Time passed and after an hour Harry Chapman came on and it appeared that he would again score and that would be that.

Yet fatigue set in among those players who had given so much on Tuesday and, for some inexplicable reason substitute Ben Gladwin seemed to be the most tired after only a minute on the pitch.

It got wobbly, but Rovers managed another clean sheet, the win goes on the record and all else is rhetoric. The last 10 tense minutes should not be our abiding memory of seven well-earned points in the last week.

I must also say that I was pretty sickened by a Rovers team - at the time containing only two senior (over 21) players in Peter Whittingham and Gladwin - being booed-off by some fools on Tuesday.
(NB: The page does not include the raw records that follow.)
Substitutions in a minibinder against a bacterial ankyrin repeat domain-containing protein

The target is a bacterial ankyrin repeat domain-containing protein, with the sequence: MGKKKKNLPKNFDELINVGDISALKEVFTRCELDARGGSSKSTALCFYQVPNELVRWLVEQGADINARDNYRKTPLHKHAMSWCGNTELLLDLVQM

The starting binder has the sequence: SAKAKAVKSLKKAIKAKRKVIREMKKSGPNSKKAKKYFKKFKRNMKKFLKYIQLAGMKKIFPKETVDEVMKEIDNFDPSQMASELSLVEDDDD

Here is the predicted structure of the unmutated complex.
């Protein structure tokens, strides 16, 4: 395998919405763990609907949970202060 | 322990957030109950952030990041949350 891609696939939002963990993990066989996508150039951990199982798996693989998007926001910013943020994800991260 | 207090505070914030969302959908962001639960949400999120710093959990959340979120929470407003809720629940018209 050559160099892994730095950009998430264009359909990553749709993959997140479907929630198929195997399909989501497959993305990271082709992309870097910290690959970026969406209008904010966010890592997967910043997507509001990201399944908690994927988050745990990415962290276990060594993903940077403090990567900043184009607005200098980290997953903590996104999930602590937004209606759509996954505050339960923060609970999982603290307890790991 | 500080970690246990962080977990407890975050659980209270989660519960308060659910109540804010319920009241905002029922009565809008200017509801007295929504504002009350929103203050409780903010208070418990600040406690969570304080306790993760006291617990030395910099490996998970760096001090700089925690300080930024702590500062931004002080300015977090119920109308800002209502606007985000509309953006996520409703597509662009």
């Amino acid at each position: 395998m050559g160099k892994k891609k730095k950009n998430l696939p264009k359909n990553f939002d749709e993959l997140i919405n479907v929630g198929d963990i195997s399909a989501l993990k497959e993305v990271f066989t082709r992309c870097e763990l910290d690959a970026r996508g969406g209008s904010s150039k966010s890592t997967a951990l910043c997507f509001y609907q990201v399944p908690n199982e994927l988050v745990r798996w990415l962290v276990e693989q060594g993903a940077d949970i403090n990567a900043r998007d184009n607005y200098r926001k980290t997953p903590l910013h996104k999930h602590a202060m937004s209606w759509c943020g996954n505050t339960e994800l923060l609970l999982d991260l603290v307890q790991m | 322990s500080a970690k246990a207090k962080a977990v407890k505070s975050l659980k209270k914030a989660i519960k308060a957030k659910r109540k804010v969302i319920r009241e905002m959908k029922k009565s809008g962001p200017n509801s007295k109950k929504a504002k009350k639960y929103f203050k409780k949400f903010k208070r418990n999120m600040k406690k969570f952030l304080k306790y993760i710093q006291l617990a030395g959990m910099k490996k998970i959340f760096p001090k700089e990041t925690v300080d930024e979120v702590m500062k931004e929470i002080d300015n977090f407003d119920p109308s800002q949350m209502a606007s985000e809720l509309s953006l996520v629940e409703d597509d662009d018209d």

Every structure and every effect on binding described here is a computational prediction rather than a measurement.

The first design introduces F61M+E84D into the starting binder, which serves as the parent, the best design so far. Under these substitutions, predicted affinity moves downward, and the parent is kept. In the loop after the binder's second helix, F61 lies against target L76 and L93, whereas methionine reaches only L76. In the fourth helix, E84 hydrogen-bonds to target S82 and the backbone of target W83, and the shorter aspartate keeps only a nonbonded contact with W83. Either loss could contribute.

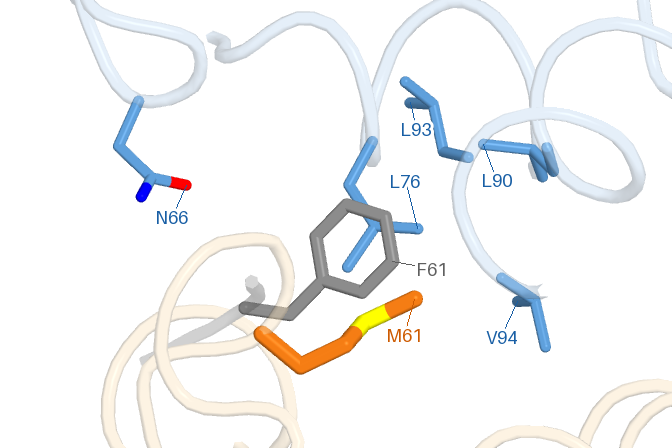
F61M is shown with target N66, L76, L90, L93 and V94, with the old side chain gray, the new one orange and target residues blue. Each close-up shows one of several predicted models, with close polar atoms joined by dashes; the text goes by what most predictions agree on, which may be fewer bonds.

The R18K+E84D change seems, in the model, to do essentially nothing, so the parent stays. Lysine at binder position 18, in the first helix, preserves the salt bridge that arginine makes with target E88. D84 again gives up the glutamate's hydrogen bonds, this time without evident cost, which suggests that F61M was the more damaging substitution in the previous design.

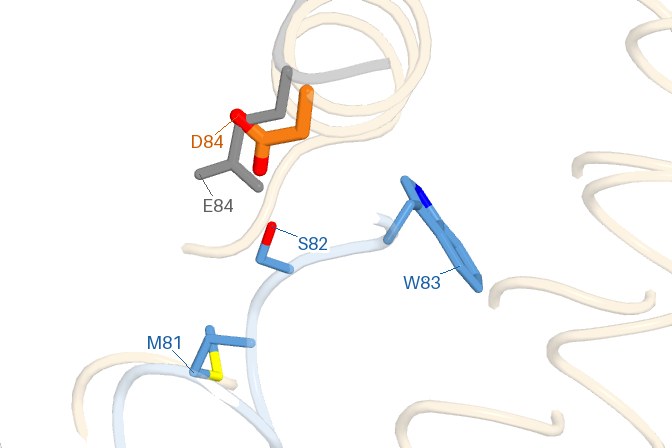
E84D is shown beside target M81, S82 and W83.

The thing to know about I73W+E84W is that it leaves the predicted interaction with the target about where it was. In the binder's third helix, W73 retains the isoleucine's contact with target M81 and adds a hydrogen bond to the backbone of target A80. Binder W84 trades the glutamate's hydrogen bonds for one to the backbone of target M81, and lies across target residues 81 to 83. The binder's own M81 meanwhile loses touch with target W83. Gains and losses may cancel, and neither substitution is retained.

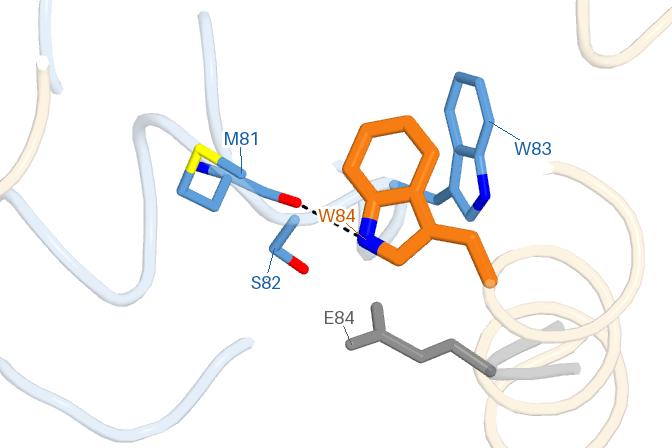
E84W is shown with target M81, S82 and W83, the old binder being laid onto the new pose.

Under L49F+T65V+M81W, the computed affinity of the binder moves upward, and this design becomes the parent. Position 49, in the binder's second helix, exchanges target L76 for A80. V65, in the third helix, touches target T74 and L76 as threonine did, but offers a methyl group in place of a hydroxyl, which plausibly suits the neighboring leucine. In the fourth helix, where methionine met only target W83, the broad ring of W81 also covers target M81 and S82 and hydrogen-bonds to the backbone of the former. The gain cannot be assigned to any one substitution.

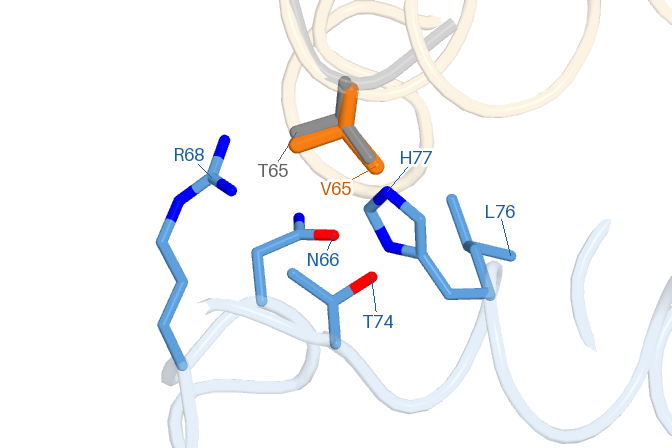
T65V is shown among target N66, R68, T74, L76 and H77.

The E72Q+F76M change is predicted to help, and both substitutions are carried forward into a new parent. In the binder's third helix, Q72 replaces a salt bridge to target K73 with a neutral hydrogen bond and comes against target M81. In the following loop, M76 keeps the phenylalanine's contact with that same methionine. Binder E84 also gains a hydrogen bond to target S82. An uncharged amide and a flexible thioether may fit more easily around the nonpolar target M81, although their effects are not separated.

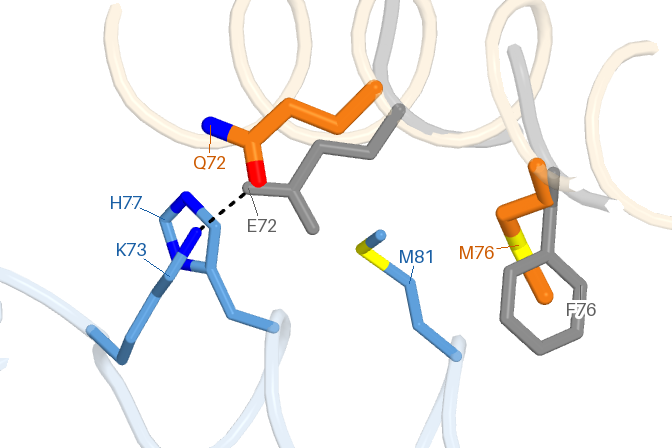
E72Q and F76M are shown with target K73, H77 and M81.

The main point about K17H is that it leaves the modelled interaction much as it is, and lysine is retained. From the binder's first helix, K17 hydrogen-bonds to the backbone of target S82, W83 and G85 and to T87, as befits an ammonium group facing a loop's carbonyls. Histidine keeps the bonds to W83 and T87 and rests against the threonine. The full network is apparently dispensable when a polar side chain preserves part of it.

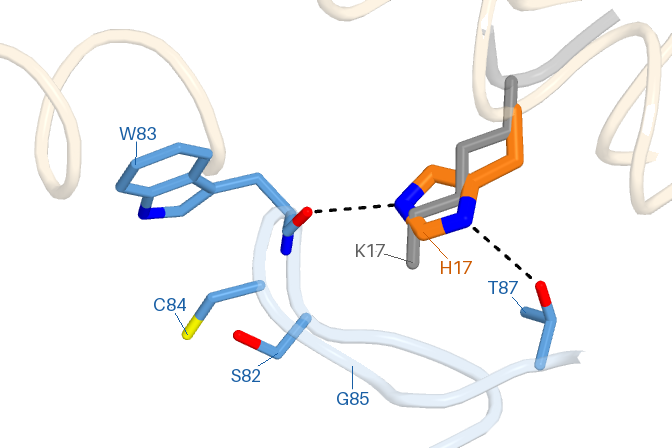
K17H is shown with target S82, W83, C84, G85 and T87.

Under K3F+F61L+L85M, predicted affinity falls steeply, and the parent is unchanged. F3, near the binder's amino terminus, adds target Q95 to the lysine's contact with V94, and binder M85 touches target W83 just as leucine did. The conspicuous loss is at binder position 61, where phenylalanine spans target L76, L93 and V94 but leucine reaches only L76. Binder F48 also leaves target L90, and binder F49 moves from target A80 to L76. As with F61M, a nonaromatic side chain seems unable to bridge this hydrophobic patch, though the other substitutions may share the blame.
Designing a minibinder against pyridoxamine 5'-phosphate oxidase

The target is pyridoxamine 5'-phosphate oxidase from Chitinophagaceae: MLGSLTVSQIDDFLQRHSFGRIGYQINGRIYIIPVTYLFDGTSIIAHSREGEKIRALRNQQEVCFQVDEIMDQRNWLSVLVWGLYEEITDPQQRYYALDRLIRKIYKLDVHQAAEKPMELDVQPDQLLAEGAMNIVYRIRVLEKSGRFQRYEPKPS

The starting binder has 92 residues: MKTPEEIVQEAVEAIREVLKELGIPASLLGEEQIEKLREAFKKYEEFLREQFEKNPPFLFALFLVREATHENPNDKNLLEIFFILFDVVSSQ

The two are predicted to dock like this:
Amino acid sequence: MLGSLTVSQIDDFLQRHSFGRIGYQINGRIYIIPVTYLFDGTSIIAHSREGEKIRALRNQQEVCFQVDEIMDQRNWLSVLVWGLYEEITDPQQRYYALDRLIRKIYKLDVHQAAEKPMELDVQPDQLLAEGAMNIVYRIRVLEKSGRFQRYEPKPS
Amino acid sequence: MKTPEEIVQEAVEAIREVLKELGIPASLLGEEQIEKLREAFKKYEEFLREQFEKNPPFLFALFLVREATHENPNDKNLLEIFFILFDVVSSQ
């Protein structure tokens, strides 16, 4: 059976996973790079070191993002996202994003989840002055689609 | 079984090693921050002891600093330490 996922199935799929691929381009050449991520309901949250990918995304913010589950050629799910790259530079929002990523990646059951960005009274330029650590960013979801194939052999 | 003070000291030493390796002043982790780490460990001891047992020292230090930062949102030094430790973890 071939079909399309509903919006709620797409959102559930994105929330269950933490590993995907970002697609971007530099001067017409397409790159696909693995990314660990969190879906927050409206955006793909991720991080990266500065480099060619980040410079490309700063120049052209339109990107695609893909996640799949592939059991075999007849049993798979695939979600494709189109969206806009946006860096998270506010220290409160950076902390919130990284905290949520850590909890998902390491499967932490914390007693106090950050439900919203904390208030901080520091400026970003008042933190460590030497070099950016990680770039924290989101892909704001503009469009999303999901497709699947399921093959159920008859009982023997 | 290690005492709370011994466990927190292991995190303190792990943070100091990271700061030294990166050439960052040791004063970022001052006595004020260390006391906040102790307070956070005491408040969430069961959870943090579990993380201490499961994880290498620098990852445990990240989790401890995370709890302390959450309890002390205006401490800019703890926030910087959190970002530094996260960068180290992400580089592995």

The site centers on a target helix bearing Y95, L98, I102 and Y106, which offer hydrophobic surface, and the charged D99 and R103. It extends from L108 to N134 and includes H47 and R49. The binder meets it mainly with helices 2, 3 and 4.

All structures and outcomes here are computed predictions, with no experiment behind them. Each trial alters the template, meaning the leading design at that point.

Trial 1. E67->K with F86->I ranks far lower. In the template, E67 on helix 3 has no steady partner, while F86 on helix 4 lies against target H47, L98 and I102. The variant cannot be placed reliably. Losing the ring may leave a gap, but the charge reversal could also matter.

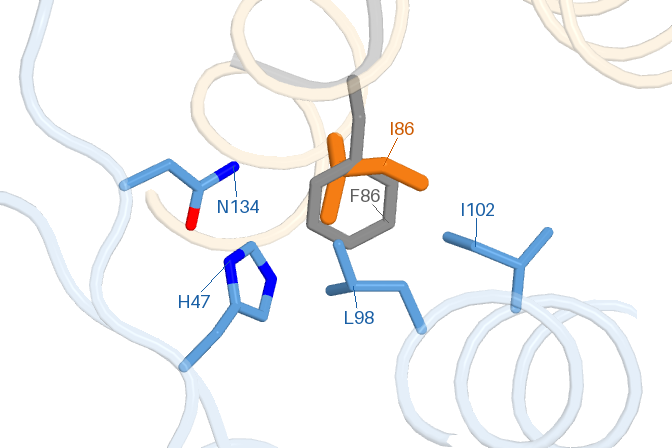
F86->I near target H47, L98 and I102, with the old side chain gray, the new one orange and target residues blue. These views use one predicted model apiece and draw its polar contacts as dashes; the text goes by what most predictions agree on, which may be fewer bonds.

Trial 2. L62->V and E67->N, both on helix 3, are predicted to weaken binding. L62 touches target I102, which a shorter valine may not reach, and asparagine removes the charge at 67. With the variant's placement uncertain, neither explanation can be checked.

The young lads at the back were excellent and young Stefan Mols came on out wide to make an excellent cameo reminiscent of a pre-injury David Thompson.

Bury’s side boasted 66 League One appearances between them already this season. Rovers’ finishing side had 11.

I again urge you: GET BEHIND THE TEAM.

Keep your criticisms for the bar, the cafe or the workplace.

Enjoy the weekend off.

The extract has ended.